_EXTRACTED DATA_
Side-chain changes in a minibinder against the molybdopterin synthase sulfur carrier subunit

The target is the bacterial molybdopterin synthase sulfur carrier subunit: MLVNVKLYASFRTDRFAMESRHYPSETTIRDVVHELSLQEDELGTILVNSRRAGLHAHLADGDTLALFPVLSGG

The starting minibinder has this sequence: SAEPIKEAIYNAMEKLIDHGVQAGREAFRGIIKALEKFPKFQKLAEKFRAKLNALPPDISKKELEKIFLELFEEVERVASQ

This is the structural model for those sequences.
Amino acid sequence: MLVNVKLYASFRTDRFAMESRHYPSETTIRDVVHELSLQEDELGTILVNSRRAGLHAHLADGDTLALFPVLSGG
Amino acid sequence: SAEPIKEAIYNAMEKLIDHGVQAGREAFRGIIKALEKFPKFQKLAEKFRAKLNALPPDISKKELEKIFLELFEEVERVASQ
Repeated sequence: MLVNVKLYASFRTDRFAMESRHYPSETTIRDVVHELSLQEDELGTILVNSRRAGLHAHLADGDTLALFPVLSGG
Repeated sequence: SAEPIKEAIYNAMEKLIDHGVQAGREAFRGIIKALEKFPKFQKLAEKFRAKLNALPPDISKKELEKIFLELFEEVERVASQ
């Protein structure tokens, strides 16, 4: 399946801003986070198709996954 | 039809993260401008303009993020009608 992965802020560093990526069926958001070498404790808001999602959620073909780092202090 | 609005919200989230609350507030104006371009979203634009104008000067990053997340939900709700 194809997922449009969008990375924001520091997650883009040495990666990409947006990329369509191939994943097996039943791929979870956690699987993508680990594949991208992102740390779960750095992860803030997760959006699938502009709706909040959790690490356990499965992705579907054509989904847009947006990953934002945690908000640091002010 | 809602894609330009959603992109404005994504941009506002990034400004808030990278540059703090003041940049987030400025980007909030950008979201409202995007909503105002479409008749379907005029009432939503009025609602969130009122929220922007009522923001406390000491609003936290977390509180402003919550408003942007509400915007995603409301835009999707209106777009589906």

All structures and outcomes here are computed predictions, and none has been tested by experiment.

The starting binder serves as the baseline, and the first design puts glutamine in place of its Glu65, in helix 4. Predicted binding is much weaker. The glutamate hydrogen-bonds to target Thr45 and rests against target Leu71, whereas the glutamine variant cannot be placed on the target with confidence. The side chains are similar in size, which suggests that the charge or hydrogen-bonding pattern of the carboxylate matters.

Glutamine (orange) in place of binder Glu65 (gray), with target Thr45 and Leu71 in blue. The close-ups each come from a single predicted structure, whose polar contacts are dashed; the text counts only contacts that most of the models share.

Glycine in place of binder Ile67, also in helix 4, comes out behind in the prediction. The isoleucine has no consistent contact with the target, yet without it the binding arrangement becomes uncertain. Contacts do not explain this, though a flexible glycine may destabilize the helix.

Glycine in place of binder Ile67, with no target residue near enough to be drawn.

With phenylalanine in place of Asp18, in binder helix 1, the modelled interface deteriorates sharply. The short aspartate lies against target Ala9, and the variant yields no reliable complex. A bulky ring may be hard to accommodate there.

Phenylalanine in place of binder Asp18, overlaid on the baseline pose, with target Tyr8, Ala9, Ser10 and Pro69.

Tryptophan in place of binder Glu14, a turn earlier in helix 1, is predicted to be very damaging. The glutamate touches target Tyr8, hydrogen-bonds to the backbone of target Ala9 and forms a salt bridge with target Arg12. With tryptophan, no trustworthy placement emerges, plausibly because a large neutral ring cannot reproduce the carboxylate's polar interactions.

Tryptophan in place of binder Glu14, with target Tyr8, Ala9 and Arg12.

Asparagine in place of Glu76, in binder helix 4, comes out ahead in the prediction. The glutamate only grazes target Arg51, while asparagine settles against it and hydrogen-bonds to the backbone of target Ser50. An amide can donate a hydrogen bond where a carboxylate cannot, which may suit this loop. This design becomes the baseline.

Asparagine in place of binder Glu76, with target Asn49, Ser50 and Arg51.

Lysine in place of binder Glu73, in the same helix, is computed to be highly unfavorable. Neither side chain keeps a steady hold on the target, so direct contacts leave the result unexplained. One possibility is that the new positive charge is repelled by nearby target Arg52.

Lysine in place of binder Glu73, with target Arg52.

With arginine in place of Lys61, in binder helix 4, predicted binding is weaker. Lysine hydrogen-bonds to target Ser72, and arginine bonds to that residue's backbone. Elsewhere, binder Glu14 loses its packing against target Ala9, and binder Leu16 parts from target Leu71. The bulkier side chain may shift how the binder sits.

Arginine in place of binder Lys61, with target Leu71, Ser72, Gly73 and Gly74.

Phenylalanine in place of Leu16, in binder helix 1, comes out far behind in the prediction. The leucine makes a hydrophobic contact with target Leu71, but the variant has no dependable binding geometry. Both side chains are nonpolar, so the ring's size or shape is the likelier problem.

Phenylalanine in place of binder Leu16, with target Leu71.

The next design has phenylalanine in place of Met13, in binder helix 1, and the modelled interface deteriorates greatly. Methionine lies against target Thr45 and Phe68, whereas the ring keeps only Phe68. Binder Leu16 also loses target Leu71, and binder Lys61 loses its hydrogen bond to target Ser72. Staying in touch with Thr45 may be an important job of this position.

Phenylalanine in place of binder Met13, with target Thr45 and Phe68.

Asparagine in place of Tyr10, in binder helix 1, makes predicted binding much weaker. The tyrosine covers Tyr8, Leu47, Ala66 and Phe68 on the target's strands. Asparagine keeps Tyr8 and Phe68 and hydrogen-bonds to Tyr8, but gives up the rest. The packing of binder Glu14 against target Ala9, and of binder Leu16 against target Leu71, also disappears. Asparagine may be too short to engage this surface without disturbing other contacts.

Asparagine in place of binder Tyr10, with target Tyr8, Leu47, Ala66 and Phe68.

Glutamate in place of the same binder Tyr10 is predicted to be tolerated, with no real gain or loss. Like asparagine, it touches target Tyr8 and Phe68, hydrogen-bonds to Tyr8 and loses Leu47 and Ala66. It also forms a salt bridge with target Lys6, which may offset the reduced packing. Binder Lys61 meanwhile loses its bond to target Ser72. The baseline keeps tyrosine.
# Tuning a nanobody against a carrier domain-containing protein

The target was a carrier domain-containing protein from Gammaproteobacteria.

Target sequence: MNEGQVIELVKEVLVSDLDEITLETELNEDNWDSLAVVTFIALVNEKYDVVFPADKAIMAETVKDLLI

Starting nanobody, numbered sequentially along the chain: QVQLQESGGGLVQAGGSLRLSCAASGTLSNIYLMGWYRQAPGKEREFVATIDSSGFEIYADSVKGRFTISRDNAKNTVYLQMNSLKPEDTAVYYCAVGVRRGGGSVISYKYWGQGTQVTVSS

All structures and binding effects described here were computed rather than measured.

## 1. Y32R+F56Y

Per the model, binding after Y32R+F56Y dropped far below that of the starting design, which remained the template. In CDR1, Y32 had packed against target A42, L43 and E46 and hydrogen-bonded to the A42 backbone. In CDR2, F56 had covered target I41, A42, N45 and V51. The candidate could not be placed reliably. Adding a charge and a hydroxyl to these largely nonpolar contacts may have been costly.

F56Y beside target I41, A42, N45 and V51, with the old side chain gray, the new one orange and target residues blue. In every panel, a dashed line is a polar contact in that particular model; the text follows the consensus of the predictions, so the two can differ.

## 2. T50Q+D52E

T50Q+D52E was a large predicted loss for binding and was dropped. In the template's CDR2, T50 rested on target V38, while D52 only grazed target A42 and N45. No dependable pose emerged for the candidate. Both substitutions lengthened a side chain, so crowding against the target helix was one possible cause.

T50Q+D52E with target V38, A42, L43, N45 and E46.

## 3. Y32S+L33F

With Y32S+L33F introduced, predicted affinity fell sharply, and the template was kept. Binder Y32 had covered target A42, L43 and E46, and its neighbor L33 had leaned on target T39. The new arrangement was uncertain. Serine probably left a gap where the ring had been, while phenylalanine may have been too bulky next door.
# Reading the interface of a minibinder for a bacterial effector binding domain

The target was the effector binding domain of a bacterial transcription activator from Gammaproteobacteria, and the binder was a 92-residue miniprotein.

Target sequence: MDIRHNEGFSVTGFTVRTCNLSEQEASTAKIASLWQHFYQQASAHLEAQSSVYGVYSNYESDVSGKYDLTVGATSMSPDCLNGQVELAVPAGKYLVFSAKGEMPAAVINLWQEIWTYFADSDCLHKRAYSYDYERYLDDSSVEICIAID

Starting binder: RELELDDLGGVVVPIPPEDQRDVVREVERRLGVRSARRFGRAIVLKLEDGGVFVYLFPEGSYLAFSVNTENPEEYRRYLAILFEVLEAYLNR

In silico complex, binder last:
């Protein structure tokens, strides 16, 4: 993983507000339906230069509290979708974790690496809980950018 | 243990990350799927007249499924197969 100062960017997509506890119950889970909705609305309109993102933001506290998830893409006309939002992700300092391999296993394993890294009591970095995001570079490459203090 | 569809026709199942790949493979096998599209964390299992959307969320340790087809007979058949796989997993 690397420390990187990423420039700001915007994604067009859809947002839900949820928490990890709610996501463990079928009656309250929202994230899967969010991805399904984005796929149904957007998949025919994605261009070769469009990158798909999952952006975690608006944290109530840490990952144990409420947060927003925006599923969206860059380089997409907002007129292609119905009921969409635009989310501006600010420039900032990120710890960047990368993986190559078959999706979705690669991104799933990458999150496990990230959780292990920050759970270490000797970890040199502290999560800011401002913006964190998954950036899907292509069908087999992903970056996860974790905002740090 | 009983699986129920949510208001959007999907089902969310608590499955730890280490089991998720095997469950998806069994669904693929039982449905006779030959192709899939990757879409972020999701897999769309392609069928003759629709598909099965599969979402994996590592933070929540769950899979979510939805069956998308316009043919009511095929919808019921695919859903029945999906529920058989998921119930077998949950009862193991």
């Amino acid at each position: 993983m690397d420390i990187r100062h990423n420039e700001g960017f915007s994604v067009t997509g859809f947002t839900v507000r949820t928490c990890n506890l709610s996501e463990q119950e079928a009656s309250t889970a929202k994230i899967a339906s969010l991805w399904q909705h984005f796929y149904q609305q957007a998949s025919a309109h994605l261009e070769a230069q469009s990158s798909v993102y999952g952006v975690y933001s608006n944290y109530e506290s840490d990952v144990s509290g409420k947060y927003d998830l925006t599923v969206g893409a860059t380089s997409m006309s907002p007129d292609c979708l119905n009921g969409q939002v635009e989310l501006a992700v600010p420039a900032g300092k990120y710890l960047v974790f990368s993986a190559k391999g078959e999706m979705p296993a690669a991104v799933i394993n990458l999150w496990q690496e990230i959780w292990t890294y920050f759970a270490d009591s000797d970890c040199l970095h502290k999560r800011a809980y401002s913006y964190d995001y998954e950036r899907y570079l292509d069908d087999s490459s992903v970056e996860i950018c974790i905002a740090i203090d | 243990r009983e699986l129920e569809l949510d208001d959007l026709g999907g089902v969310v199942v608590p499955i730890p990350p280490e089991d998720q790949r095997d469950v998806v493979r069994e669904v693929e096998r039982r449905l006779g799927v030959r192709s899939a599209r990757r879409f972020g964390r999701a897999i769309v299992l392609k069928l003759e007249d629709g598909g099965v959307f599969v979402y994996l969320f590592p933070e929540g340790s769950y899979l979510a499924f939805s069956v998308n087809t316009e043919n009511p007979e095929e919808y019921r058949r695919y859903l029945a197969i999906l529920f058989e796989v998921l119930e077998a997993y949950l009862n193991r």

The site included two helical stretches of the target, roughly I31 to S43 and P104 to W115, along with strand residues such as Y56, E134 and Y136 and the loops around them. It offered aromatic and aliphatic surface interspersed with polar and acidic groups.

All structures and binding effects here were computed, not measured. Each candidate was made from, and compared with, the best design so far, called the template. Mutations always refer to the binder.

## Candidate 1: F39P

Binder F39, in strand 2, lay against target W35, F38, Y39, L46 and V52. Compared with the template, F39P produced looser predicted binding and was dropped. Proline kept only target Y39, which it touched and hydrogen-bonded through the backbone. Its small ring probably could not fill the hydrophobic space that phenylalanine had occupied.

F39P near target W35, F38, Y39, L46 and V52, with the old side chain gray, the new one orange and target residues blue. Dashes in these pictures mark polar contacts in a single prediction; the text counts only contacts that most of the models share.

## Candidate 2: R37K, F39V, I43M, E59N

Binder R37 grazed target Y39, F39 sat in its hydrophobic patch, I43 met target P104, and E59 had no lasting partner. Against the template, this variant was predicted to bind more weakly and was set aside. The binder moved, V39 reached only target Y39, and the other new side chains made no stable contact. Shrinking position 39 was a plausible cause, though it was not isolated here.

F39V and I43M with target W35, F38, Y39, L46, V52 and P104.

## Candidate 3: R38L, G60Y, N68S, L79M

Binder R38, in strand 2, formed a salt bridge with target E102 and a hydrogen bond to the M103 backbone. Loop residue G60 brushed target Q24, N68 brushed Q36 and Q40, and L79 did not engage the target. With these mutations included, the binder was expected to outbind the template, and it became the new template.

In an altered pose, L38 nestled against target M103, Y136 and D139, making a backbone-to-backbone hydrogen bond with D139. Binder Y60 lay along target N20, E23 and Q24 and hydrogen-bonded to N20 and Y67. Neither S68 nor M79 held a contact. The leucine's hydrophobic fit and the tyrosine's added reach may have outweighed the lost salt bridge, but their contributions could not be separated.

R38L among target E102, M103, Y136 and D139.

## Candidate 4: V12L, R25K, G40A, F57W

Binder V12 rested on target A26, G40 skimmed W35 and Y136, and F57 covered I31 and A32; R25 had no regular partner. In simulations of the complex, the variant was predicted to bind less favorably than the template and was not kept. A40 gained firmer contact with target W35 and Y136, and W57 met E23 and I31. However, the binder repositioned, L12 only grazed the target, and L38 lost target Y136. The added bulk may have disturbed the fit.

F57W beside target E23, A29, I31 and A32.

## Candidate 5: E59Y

_TASK TO COMPLETE_
In the listing above, count every line that contains "effects". Respond with the number alone.

_OUTPUT FOR THIS EXERCISE_
2